**TASK INSTRUCTIONS**
Go through the entries below and print, exactly, the lines starting at the one with "## Step 1: VH F32M" and ending at the one with "F32 sits in", keeping both ends and no others.

[Dataset records]
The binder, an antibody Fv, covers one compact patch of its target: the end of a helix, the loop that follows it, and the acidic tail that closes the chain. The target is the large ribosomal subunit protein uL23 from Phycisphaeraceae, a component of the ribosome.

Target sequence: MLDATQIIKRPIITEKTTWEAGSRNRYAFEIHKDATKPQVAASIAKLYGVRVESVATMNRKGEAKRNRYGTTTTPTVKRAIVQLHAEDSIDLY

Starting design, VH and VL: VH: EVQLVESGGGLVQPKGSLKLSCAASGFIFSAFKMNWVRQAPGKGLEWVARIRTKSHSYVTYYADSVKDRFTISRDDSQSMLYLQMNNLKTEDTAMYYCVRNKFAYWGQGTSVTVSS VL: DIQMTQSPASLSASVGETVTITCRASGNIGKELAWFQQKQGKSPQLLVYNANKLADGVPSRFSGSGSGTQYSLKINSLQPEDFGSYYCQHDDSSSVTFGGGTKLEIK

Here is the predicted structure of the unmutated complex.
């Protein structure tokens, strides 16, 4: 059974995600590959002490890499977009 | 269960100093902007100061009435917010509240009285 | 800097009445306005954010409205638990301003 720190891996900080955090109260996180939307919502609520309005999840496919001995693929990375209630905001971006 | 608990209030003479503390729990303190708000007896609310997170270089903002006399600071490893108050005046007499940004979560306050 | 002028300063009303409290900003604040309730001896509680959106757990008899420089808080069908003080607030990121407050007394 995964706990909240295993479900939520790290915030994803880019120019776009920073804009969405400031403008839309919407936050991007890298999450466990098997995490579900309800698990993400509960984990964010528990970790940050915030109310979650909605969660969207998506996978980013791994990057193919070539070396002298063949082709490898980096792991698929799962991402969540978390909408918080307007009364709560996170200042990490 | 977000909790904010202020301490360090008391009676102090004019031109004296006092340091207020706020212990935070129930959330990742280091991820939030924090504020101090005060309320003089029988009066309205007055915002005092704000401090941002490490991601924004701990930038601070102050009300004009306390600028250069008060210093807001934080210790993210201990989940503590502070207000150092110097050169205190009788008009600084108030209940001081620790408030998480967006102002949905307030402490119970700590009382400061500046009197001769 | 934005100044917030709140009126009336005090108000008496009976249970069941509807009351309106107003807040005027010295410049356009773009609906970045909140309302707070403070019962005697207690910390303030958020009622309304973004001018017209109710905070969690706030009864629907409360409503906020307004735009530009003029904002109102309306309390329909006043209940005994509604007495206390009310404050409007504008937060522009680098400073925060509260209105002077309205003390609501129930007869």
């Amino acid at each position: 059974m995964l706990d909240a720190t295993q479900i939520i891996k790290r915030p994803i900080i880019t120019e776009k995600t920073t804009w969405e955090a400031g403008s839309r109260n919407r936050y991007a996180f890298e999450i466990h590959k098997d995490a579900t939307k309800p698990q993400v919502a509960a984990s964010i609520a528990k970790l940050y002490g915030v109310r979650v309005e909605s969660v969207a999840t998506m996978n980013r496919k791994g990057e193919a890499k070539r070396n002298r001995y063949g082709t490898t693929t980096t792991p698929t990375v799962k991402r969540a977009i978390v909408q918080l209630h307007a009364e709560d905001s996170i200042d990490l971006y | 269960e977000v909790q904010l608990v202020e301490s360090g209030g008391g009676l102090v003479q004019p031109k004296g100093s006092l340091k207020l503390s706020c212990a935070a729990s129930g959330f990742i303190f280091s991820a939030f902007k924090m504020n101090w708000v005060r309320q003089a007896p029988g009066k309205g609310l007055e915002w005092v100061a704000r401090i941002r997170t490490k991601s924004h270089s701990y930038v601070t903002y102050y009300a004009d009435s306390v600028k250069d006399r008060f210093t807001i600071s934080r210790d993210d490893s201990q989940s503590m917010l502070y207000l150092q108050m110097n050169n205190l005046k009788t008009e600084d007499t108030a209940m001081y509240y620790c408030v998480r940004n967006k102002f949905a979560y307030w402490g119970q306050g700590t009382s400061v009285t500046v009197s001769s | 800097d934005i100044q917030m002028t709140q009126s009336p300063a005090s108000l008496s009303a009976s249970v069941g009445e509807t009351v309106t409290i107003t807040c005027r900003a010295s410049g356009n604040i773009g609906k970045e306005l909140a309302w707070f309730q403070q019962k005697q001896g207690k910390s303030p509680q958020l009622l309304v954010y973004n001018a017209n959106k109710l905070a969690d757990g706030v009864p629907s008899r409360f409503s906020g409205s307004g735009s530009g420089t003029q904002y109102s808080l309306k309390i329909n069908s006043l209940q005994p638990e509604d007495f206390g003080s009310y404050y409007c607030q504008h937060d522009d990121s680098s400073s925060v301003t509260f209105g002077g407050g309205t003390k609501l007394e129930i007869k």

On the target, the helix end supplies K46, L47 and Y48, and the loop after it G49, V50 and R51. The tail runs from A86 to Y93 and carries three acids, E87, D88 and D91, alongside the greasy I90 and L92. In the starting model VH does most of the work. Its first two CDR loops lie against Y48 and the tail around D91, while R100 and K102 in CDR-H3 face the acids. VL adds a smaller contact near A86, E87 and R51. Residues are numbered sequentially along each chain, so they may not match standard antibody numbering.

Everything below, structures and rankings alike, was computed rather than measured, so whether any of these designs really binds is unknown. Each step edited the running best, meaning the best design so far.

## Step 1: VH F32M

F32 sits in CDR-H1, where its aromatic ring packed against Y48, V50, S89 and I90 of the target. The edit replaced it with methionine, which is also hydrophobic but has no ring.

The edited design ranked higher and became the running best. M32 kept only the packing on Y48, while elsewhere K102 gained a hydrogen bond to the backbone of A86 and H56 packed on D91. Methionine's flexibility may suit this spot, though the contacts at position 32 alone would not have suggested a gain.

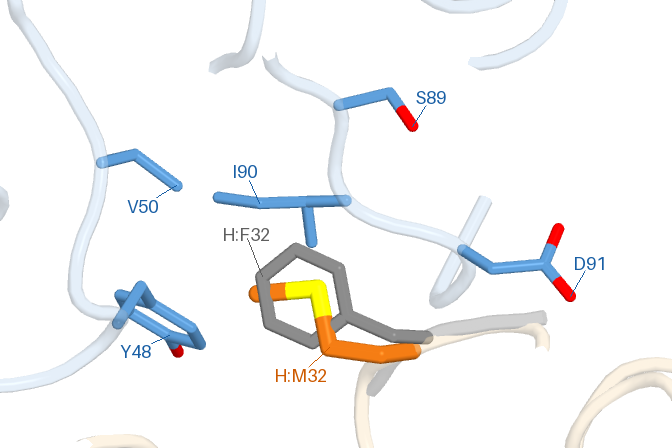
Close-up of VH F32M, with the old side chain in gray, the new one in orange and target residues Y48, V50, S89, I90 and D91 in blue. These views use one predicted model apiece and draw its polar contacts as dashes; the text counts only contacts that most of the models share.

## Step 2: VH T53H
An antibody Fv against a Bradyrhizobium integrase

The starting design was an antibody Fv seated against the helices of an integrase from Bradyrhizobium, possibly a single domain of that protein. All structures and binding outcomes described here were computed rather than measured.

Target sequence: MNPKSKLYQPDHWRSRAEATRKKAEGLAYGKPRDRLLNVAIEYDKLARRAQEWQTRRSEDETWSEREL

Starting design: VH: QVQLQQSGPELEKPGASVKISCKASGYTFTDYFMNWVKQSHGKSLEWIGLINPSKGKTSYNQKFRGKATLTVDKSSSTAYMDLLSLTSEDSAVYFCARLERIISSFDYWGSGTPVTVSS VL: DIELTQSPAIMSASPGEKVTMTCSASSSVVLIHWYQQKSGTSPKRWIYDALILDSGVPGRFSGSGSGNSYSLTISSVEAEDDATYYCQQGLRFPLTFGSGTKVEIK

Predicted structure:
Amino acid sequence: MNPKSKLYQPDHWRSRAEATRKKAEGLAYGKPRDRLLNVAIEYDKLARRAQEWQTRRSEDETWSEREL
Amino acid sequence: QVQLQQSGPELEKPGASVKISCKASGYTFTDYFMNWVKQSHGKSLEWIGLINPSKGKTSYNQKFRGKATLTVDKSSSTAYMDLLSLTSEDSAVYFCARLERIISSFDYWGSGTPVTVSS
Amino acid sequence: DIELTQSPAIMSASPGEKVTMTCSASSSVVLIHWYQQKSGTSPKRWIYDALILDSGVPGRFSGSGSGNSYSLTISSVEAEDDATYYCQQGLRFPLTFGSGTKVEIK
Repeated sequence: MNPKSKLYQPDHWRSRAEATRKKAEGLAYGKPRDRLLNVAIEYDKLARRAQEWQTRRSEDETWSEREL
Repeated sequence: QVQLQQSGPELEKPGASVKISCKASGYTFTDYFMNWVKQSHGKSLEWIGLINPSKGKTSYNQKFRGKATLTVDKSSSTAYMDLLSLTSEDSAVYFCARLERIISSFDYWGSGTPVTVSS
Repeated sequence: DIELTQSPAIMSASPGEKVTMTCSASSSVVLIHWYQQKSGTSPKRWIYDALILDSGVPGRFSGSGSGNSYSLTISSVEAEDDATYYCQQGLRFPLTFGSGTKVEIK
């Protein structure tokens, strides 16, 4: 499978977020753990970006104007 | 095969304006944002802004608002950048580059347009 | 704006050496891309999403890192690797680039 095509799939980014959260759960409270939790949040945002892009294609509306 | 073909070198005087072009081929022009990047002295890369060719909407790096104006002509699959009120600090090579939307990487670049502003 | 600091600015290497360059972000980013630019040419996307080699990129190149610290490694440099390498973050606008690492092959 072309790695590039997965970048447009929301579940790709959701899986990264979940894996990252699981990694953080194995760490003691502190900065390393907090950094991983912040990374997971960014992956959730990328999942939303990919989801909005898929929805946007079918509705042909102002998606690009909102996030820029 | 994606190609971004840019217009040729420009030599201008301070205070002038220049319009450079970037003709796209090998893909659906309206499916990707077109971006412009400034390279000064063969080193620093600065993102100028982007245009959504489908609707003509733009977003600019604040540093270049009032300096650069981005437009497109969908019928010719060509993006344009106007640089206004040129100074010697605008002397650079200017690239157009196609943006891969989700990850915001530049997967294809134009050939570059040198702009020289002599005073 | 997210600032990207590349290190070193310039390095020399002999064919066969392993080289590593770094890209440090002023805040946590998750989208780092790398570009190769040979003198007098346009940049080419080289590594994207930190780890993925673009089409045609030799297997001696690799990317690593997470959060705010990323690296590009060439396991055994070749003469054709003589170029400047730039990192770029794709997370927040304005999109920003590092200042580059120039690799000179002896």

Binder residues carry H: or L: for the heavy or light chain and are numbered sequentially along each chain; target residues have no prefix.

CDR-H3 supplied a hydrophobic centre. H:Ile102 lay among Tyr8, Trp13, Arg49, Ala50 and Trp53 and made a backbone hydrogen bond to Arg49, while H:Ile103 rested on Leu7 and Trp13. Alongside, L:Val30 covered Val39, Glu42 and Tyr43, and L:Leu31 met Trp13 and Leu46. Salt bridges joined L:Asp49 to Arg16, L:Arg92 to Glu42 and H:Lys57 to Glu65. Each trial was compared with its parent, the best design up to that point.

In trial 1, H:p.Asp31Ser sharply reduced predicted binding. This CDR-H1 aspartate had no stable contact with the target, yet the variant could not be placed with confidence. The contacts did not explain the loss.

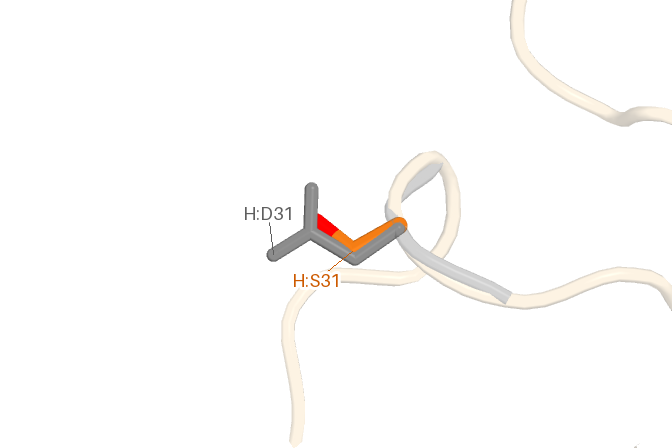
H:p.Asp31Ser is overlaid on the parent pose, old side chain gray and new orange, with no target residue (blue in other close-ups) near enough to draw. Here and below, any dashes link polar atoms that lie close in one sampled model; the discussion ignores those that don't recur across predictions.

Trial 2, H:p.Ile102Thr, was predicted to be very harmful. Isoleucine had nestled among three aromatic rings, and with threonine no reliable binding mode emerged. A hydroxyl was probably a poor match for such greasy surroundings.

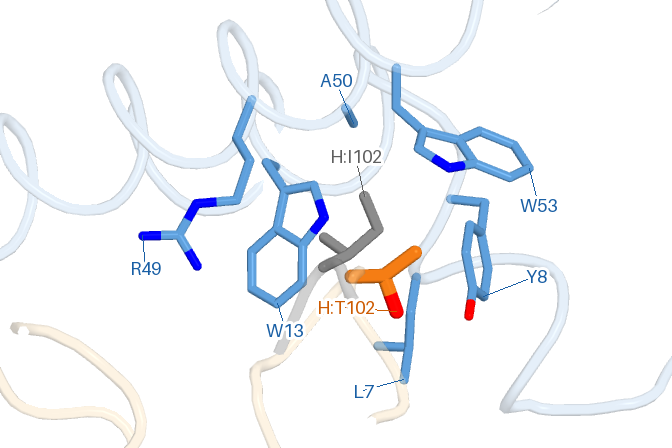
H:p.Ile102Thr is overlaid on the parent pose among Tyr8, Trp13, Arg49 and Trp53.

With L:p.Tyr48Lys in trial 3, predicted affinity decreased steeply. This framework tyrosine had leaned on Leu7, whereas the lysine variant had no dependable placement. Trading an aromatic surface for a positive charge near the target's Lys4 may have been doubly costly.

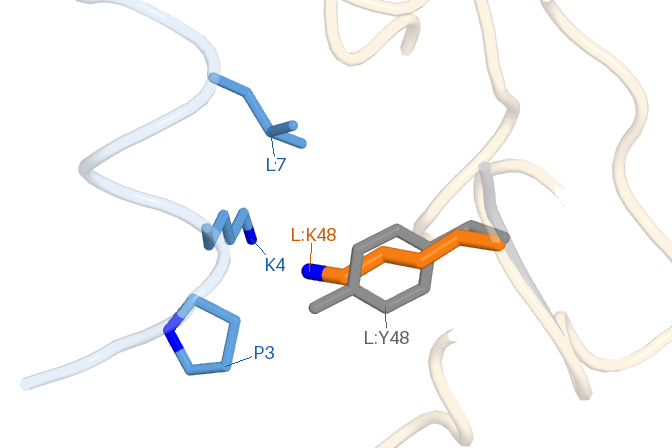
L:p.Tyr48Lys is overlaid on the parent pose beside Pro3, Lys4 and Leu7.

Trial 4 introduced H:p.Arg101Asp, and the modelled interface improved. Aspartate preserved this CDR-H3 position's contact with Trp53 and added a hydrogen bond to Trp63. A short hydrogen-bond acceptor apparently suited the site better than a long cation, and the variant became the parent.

**WRITTEN ANSWER**
## Step 1: VH F32M

F32 sits in CDR-H1, where its aromatic ring packed against Y48, V50, S89 and I90 of the target. The edit replaced it with methionine, which is also hydrophobic but has no ring.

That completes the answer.